ABOUT THIS TASK: Set down exactly the lines in the records below that run from the line with "Reading the interface" to the line with "16, 4: 089992719009492209990146699903970037469950", inclusive, and nothing more.

═════ SUPPLIED RECORDS

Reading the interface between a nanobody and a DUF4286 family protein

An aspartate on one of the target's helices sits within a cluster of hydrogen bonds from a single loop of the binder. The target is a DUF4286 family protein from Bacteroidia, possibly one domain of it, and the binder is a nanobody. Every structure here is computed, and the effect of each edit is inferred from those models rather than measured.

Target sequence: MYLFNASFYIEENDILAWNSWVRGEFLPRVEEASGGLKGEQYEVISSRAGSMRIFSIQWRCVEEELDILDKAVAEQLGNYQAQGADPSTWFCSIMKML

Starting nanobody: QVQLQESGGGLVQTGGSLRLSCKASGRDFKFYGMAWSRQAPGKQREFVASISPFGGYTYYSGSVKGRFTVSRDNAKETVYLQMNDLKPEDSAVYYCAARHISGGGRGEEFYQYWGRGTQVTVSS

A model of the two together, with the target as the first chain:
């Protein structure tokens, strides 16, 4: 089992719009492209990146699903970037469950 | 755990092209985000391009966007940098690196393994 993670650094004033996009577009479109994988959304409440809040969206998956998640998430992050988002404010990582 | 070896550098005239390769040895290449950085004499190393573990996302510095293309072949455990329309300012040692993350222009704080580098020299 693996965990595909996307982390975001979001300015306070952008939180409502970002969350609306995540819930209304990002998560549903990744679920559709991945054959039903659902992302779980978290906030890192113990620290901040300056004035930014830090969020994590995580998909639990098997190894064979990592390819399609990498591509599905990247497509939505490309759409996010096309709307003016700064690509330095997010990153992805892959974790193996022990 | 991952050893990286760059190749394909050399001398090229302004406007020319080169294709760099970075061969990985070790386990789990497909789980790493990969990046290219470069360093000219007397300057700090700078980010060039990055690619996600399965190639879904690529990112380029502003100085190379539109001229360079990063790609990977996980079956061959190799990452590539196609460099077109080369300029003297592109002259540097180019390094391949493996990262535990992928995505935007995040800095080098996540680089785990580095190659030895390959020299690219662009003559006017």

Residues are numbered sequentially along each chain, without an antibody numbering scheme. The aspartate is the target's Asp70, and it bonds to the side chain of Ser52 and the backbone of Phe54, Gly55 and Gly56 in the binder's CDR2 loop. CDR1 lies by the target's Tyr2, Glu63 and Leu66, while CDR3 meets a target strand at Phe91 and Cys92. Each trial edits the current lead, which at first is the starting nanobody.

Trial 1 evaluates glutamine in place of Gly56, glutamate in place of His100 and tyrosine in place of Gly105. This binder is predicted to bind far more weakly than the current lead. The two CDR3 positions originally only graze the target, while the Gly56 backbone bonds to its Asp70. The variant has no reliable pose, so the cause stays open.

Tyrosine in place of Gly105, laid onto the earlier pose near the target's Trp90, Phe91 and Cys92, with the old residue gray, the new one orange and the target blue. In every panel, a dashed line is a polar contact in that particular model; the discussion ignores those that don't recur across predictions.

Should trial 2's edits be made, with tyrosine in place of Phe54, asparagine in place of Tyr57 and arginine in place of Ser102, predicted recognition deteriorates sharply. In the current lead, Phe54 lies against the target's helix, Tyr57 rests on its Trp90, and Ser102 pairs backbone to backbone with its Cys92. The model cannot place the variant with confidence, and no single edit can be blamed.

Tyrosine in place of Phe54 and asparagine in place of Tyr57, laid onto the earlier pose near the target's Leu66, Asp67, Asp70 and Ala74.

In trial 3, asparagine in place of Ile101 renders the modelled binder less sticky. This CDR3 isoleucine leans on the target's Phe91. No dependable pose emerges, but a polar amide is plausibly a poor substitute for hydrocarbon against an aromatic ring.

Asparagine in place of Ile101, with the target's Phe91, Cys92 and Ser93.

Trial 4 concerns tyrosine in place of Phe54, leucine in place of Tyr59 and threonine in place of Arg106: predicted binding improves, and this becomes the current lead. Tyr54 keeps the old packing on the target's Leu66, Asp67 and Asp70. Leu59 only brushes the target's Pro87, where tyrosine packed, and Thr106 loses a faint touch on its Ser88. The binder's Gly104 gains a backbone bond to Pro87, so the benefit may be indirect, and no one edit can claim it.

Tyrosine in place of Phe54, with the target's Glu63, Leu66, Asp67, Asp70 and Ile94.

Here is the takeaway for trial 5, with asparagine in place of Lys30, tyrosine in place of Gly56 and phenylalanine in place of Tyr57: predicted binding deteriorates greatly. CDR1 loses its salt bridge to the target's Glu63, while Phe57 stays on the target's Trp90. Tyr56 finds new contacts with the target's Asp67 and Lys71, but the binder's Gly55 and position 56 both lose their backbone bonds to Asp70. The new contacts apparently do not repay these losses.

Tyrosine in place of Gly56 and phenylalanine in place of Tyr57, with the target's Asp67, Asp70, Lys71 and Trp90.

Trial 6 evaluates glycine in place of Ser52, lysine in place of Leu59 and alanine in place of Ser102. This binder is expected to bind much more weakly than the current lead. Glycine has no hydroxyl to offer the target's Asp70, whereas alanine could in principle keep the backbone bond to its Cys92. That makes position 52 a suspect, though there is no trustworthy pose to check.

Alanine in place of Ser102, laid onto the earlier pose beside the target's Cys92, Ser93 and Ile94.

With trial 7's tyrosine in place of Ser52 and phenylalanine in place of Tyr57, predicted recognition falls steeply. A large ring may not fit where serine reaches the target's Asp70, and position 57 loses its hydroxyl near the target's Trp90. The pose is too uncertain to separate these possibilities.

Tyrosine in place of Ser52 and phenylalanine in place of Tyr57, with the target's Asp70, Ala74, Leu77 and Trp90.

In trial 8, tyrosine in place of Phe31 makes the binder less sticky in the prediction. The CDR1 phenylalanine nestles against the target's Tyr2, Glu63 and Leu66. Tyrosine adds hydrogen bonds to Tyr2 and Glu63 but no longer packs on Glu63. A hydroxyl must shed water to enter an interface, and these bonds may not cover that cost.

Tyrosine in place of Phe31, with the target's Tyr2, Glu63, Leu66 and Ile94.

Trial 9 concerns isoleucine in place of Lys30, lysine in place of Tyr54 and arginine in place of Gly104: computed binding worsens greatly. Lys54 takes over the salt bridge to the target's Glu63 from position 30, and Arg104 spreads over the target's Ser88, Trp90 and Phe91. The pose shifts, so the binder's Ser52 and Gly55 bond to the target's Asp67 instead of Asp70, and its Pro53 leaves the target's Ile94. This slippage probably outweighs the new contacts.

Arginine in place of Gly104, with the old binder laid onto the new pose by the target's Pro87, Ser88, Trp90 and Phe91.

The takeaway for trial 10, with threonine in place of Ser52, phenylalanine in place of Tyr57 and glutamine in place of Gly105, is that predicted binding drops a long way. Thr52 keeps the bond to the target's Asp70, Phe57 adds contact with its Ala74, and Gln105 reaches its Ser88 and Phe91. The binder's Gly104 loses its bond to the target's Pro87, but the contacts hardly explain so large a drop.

══════════
═════ SUPPLIED RECORDS

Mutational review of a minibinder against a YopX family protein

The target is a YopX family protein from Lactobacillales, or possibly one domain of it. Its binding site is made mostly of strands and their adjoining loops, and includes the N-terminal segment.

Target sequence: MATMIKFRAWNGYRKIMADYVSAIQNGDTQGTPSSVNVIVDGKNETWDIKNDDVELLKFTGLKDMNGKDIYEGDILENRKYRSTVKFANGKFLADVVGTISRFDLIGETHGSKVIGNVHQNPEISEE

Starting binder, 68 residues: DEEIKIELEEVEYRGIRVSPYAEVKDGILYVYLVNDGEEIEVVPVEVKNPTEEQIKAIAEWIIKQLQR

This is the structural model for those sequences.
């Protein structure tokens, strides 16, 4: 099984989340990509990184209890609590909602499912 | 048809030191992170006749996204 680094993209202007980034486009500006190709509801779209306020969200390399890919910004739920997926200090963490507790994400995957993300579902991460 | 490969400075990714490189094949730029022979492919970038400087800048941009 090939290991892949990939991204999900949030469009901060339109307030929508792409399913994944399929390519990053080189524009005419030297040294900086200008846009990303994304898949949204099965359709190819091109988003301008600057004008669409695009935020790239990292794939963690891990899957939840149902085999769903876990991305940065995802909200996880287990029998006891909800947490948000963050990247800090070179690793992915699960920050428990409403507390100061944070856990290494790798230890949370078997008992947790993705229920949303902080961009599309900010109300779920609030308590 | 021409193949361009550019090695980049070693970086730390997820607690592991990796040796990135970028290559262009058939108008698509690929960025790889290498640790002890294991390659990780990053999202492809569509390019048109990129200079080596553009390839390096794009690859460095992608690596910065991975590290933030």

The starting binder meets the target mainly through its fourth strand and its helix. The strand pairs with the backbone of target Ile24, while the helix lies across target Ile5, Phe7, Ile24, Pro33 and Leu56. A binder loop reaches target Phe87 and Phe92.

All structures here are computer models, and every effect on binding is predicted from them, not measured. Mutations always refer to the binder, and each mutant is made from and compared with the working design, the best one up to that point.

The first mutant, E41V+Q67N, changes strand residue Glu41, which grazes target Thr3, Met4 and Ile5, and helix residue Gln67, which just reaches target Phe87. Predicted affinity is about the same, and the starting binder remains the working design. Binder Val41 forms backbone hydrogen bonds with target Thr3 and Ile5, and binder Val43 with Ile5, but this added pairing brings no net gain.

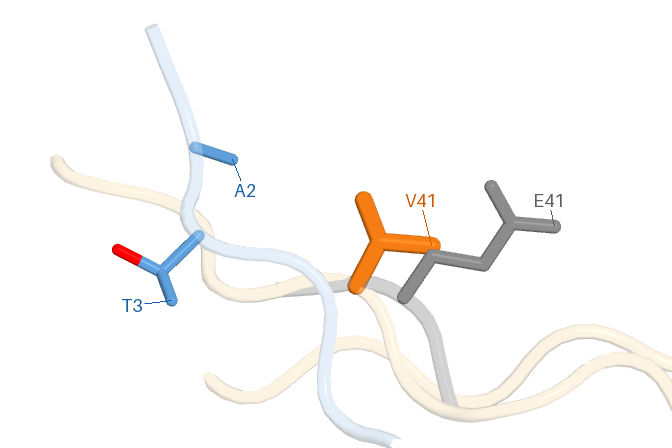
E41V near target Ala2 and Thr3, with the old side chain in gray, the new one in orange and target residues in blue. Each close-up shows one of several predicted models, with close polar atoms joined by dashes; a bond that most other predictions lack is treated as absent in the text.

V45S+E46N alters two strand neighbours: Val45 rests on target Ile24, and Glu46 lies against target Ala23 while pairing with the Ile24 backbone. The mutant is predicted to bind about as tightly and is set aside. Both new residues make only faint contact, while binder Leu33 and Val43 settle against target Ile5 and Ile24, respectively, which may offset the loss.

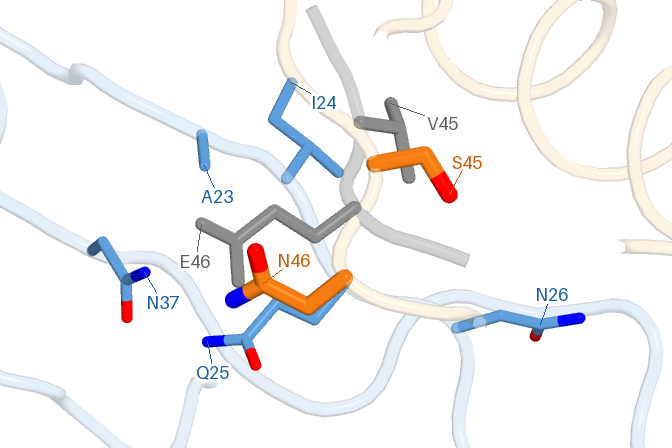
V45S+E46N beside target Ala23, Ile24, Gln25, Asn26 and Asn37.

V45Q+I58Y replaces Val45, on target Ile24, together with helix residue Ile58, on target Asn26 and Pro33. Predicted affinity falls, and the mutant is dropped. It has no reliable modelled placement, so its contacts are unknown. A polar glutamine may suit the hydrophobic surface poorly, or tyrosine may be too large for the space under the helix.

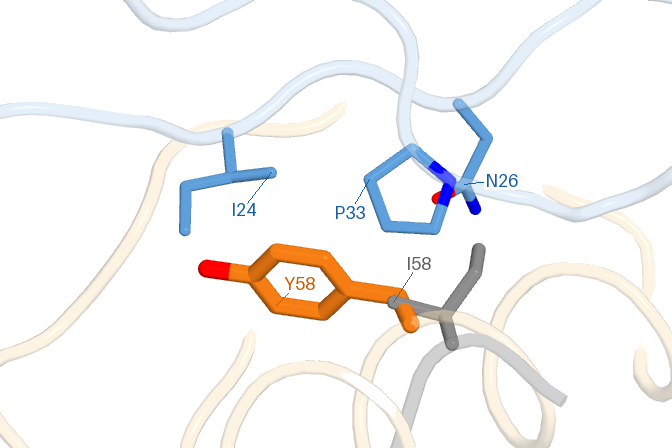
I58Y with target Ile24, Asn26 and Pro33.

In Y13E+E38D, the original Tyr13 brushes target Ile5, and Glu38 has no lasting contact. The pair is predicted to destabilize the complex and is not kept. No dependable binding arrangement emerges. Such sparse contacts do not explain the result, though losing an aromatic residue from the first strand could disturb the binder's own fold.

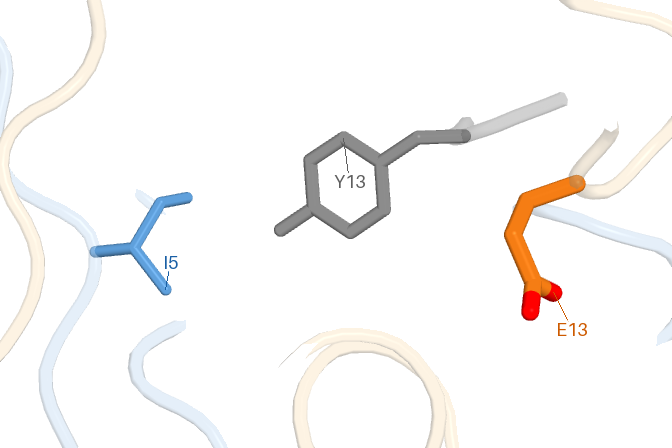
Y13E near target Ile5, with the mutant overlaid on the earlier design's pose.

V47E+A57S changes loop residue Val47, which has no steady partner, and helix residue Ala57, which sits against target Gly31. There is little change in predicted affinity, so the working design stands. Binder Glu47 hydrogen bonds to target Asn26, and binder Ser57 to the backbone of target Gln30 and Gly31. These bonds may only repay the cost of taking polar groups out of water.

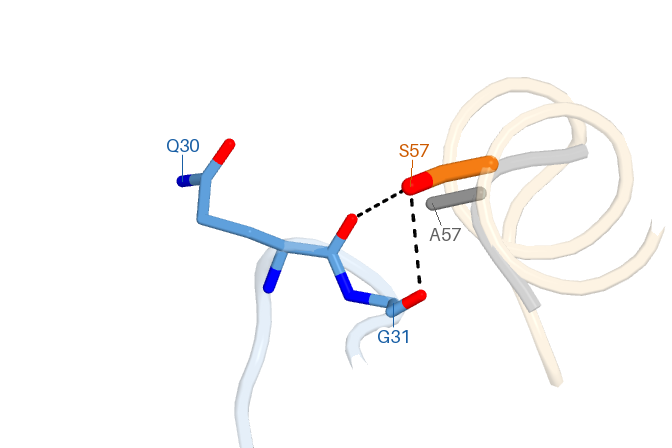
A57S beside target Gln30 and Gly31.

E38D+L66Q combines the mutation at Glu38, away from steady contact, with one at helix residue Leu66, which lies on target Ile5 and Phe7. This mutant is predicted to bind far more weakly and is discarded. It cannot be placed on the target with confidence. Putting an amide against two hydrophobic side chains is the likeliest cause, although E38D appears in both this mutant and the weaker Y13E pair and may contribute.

══════════

ANSWER AREA:
Reading the interface between a nanobody and a DUF4286 family protein

An aspartate on one of the target's helices sits within a cluster of hydrogen bonds from a single loop of the binder. The target is a DUF4286 family protein from Bacteroidia, possibly one domain of it, and the binder is a nanobody. Every structure here is computed, and the effect of each edit is inferred from those models rather than measured.

Target sequence: MYLFNASFYIEENDILAWNSWVRGEFLPRVEEASGGLKGEQYEVISSRAGSMRIFSIQWRCVEEELDILDKAVAEQLGNYQAQGADPSTWFCSIMKML

Starting nanobody: QVQLQESGGGLVQTGGSLRLSCKASGRDFKFYGMAWSRQAPGKQREFVASISPFGGYTYYSGSVKGRFTVSRDNAKETVYLQMNDLKPEDSAVYYCAARHISGGGRGEEFYQYWGRGTQVTVSS

A model of the two together, with the target as the first chain:
């Protein structure tokens, strides 16, 4: 089992719009492209990146699903970037469950 | 755990092209985000391009966007940098690196393994 993670650094004033996009577009479109994988959304409440809040969206998956998640998430992050988002404010990582 | 070896550098005239390769040895290449950085004499190393573990996302510095293309072949455990329309300012040692993350222009704080580098020299 693996965990595909996307982390975001979001300015306070952008939180409502970002969350609306995540819930209304990002998560549903990744679920559709991945054959039903659902992302779980978290906030890192113990620290901040300056004035930014830090969020994590995580998909639990098997190894064979990592390819399609990498591509599905990247497509939505490309759409996010096309709307003016700064690509330095997010990153992805892959974790193996022990 | 991952050893990286760059190749394909050399001398090229302004406007020319080169294709760099970075061969990985070790386990789990497909789980790493990969990046290219470069360093000219007397300057700090700078980010060039990055690619996600399965190639879904690529990112380029502003100085190379539109001229360079990063790609990977996980079956061959190799990452590539196609460099077109080369300029003297592109002259540097180019390094391949493996990262535990992928995505935007995040800095080098996540680089785990580095190659030895390959020299690219662009003559006017």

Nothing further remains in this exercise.